On August 15, 2020, Elledge was promoted to the major leagues. He made his major league debut on August 16 against the Chicago White Sox. Over 11 2/3 innings pitched with St. Louis, he went 1–0 with a 4.63 ERA and 14 strikeouts.

For the 2021 season, Elledge pitched 11 2/3 innings in which he gave up six runs and struck out 11 batters for the Cardinals. He spent a majority of the season with Memphis, going 2–2 with a 6.56 ERA and 46 strikeouts over 35 2/3 innings. On October 6, 2021, the Cardinals designated him for assignment and he was outrighted to Memphis the following day. He was released on March 25, 2022.

===Atlanta Braves===
On March 28, 2022, Elledge signed a minor league contract with the Atlanta Braves organization. Elledge made 43 appearances for the Triple-A Gwinnett Stripers, recording a 1-5 record and 3.88 ERA with 63 strikeouts and three saves in 46 1/3 innings pitched.

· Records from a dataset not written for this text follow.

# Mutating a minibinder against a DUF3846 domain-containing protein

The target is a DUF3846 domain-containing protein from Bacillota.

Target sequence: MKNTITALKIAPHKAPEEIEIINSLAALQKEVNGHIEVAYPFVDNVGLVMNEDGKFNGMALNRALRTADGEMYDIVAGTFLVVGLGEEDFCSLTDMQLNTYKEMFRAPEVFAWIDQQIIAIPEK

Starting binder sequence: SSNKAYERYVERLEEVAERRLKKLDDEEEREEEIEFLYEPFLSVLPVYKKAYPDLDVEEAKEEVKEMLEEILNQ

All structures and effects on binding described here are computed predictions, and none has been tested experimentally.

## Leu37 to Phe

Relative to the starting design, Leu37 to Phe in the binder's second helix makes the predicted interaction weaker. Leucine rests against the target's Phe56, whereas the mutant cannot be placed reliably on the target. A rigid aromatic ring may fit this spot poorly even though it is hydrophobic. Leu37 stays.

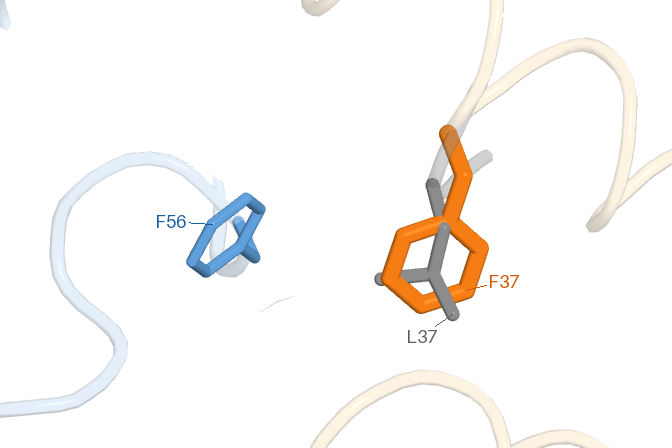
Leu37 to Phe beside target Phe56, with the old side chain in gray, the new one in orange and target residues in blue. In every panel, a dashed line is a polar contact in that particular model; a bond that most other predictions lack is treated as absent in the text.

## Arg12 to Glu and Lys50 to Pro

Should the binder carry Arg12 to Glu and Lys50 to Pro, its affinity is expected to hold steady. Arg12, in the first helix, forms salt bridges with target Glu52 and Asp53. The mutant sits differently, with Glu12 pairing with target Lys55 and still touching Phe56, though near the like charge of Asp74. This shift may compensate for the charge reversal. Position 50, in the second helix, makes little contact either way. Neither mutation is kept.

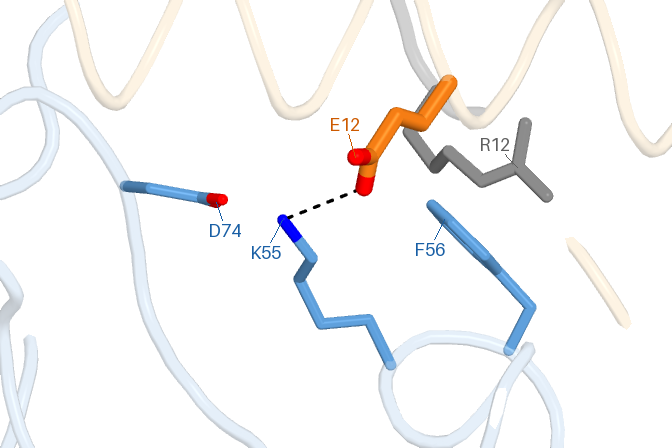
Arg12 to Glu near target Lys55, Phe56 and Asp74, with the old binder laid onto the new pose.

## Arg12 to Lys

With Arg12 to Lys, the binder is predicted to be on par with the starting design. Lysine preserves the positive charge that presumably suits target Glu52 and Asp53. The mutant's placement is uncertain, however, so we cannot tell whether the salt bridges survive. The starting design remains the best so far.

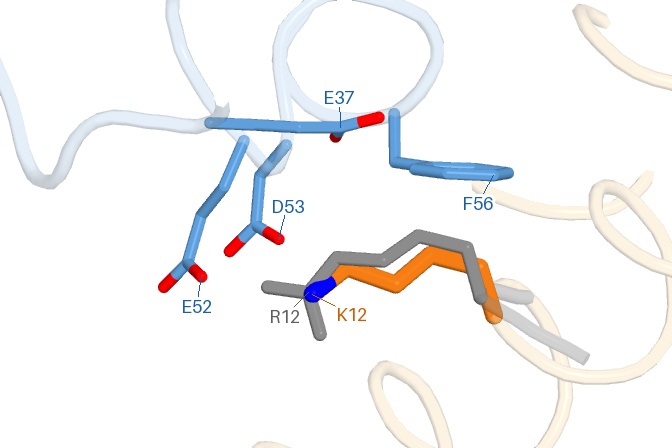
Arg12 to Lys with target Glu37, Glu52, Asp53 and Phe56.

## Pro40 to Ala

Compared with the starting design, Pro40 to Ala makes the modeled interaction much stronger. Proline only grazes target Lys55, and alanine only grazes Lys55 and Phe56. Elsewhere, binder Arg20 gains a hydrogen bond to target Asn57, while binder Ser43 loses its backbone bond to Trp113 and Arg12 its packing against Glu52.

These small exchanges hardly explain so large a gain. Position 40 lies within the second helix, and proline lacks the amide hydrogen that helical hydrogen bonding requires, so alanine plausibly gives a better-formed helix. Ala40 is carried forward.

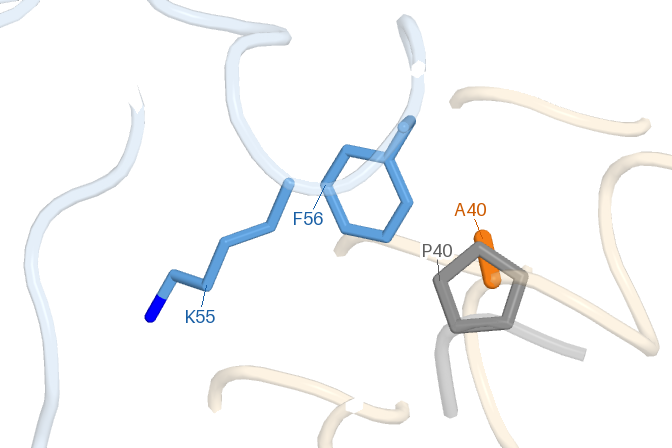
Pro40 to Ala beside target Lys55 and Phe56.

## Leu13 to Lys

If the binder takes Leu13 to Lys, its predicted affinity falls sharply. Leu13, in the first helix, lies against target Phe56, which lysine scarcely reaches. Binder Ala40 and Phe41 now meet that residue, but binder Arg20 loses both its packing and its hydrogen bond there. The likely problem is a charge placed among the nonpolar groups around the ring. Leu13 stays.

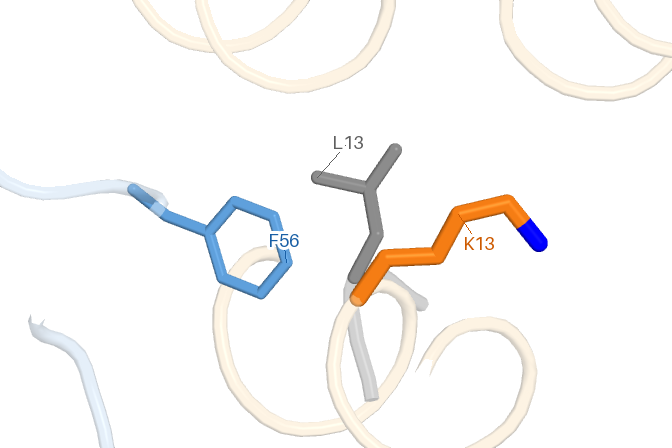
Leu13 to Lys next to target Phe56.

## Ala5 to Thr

On November 10, 2022, Elledge was selected to the 40-man roster. He was optioned to Triple-A Gwinnett to begin the 2023 season. On April 8, 2023, Elledge was designated for assignment by the Braves following the promotion of Danny Young.

===New York Mets===
On April 11, 2023, Elledge was claimed off waivers by the New York Mets and optioned to the Triple-A Syracuse Mets. In eight appearances for Syracuse, Elledge struggled to an 8.49 ERA with nine strikeouts in 11 2/3 innings of work. On May 14, he was designated for assignment following the promotion of Dennis Santana.

===Detroit Tigers===
On May 16, 2023, Elledge was claimed off waivers by the Detroit Tigers and optioned to Triple-A Toledo Mud Hens. In 10 games for Toledo, he posted a 3.86 ERA with 13 strikeouts across 14 innings pitched. He was designated for assignment by the Tigers following the waiver claim of Anthony Misiewicz on June 18. On June 23, Elledge cleared waivers and elected free agency in lieu of an outright assignment.

===Atlanta Braves (second stint)===
On June 27, 2023, Elledge signed a minor league contract to return to the Atlanta Braves organization. On July 19, Elledge was selected to the 40-man roster and promoted to the major leagues. He went unused out of the bullpen was optioned to the Triple–A Gwinnett Stripers on July 22 following the promotion of Allan Winans. The next day, Elledge was designated for assignment after Yonny Chirinos was claimed off waivers. He cleared waivers and was sent outright to Gwinnett on July 25. However, Elledge rejected the assignment and subsequently elected free agency. On July 27, Elledge re–signed with the Braves on a minor league contract. He made 25 appearances out of the bullpen for Triple–A Gwinnett, recording a 4.83 ERA with 36 strikeouts across 31 2/3 innings. Elledge elected free agency following the season on November 6.

===Oakland Athletics===
On May 3, 2024, Elledge signed a minor league contract with the Oakland Athletics. He made 34 appearances for the Double-A Midland RockHounds, posting a 3-3 record and 2.22 ERA with 34 strikeouts and 11 saves across 44 2/3 innings pitched. Elledge elected free agency following the season on November 4.